◆ Input ◆
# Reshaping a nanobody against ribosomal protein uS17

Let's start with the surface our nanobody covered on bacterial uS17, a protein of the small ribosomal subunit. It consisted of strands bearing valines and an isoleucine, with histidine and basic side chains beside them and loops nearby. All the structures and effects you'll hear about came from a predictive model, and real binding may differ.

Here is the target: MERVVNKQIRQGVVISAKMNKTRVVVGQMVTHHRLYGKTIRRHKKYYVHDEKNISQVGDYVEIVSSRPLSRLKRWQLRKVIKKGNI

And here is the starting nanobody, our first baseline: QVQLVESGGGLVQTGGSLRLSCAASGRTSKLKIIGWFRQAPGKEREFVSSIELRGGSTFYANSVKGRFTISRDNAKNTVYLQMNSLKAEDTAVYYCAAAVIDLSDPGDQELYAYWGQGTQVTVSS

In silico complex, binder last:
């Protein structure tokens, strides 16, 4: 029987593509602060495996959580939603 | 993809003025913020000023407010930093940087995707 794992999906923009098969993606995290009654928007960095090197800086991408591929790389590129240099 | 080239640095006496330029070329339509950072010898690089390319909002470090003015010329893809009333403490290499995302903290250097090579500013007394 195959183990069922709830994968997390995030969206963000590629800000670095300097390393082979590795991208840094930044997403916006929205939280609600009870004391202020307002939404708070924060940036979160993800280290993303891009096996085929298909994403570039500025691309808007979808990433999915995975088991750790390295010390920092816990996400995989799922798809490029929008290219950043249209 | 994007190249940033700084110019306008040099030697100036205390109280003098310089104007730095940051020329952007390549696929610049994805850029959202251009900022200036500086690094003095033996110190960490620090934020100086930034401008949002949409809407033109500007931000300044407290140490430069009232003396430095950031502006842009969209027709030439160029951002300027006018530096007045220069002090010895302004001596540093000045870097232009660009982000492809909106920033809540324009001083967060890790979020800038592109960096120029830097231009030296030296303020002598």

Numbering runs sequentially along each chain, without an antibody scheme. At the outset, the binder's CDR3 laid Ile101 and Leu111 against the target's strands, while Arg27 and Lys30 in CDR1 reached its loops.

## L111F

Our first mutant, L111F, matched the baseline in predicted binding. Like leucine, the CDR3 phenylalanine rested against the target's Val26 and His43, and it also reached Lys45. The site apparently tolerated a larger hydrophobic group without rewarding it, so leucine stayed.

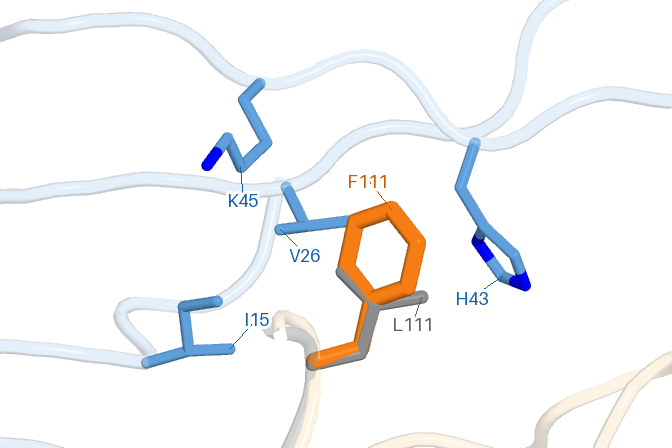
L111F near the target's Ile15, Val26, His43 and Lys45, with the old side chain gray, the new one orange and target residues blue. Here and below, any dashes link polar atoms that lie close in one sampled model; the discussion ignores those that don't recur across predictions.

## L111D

---

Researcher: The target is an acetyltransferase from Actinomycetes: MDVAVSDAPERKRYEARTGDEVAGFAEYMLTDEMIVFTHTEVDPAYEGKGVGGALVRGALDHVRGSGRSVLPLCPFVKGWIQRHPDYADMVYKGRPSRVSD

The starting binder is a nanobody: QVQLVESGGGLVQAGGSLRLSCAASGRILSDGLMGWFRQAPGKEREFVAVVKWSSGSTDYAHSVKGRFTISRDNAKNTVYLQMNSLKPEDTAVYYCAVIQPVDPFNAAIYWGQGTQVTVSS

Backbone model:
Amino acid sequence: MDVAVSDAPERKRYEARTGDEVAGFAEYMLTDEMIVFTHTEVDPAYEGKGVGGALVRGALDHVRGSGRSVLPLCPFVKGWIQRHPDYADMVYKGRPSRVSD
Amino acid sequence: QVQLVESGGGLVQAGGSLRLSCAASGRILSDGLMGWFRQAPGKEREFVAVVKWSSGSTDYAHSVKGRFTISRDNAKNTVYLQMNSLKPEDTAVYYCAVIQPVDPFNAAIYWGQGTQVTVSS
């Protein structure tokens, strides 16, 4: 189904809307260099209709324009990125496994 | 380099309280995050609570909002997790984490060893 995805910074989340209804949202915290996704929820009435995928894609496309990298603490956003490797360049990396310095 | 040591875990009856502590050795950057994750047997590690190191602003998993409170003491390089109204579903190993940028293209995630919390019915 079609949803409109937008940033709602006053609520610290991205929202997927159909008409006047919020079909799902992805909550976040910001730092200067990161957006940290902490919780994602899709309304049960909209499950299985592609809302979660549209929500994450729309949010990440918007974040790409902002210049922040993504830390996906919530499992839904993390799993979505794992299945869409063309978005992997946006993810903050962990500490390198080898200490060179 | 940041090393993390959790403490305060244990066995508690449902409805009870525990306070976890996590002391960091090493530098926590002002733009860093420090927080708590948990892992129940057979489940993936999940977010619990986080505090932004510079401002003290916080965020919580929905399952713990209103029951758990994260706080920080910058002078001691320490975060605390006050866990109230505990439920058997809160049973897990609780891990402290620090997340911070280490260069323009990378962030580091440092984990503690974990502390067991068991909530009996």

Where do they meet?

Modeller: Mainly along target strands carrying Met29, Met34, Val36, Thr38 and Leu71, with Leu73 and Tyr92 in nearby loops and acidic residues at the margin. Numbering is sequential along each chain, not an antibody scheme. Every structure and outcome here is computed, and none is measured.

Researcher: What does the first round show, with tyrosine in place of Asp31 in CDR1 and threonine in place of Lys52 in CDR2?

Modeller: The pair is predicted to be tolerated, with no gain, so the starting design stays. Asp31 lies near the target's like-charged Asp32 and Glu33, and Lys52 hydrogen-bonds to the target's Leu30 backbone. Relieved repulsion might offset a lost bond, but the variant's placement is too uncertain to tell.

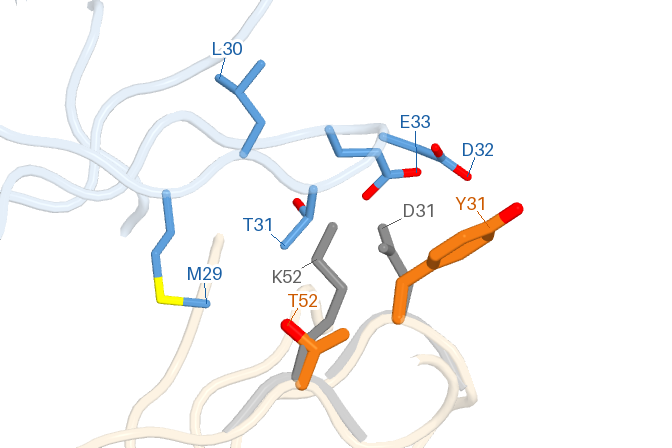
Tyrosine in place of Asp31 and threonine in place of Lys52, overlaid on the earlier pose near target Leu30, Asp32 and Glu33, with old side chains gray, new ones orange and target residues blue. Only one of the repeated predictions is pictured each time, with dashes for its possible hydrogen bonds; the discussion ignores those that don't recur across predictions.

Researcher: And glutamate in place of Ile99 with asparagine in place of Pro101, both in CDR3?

◆ Exercise objective ◆
All lines above from the one holding "# Reshaping a" to the one holding "In silico complex, binder", inclusive, are to be copied exactly; no other line is wanted.

◆ Solved exercise ◆
# Reshaping a nanobody against ribosomal protein uS17

Let's start with the surface our nanobody covered on bacterial uS17, a protein of the small ribosomal subunit. It consisted of strands bearing valines and an isoleucine, with histidine and basic side chains beside them and loops nearby. All the structures and effects you'll hear about came from a predictive model, and real binding may differ.

Here is the target: MERVVNKQIRQGVVISAKMNKTRVVVGQMVTHHRLYGKTIRRHKKYYVHDEKNISQVGDYVEIVSSRPLSRLKRWQLRKVIKKGNI

And here is the starting nanobody, our first baseline: QVQLVESGGGLVQTGGSLRLSCAASGRTSKLKIIGWFRQAPGKEREFVSSIELRGGSTFYANSVKGRFTISRDNAKNTVYLQMNSLKAEDTAVYYCAAAVIDLSDPGDQELYAYWGQGTQVTVSS

In silico complex, binder last:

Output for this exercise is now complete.